Postoperative ureteral stenting is employed after ureteroscopic tumor therapy based in part on the complexity of the procedure and the volume of tumor treated. In cases where active dilation was employed for access, or when an intrarenal chemotherapy is planned, a ureteral catheter is placed at the termination of ureteroscopic therapy.

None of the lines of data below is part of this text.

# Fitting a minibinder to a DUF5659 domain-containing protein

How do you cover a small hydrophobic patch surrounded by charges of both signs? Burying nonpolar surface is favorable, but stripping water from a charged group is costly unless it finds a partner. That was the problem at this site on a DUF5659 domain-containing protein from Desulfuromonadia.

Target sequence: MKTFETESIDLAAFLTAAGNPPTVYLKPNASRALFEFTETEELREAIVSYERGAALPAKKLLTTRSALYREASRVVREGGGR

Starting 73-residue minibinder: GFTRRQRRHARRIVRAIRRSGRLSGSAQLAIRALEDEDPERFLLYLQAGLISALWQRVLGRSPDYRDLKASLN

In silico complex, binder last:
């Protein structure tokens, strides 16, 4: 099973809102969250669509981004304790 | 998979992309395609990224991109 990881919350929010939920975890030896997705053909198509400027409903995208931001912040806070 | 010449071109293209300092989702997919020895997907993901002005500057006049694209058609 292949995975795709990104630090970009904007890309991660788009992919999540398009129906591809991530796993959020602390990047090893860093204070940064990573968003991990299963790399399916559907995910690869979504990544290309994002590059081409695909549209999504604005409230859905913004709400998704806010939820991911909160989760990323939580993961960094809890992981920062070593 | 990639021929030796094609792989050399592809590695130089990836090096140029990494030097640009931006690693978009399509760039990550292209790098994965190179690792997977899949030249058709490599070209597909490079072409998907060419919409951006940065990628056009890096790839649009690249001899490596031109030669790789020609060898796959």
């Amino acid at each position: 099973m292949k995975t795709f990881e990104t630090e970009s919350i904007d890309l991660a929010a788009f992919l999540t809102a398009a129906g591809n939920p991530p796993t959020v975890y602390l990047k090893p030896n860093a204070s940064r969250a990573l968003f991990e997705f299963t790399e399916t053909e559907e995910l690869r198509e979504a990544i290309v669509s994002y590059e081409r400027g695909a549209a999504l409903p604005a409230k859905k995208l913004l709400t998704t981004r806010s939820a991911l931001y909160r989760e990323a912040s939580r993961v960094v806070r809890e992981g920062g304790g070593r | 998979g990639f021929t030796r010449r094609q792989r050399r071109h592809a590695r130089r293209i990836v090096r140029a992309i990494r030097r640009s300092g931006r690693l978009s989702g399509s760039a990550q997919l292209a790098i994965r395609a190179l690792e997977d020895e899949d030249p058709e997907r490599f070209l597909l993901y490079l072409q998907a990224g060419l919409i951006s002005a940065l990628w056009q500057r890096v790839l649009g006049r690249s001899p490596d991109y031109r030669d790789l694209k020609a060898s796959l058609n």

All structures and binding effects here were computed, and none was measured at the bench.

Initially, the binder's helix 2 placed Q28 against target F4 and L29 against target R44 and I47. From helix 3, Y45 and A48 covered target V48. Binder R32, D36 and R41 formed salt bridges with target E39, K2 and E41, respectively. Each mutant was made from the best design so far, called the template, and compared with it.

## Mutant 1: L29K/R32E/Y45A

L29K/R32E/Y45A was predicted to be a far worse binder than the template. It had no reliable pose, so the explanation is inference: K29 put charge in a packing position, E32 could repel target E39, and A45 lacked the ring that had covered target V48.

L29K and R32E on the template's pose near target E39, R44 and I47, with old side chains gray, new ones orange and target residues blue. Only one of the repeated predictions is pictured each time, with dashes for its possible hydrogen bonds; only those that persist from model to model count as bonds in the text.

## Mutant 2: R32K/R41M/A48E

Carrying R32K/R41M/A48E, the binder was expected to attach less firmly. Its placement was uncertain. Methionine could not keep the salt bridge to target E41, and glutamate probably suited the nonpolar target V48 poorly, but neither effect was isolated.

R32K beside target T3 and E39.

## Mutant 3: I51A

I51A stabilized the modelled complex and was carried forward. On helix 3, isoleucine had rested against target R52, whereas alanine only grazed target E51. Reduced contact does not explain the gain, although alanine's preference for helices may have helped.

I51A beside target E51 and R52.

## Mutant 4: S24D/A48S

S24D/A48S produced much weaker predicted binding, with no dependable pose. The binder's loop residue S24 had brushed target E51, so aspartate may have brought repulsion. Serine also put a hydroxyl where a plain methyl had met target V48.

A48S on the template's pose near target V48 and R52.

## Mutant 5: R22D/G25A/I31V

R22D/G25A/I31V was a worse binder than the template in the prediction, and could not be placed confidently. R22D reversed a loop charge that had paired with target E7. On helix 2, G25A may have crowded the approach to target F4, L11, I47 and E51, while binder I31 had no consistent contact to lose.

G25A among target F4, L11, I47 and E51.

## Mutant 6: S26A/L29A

Flexible ureteroscopic lithotripsy is a common therapy for upper urinary tract calculi, and is particularly useful for extracorporeal shock wave (ESWL) failures and in those patients who are not candidates for the more invasive percutaneous nephrostolithotomy (PCNL). Ureteroscopic lithotripsy can be employed for various stone compositions, often irrespective of size. Ureteroscopic lithotripsy is useful in treating complex presentations including the morbidly obese, those with uncorrectable bleeding diathesis or on chronic anticoagulation, or patients with other comorbidities limiting their ability to tolerate more invasive procedures. A relative contraindication to flexible ureteroscopic lithotripsy is active pyelonephritis, potentially with pyonephrosis, where primary drainage and staged endoscopic lithotripsy are the best course.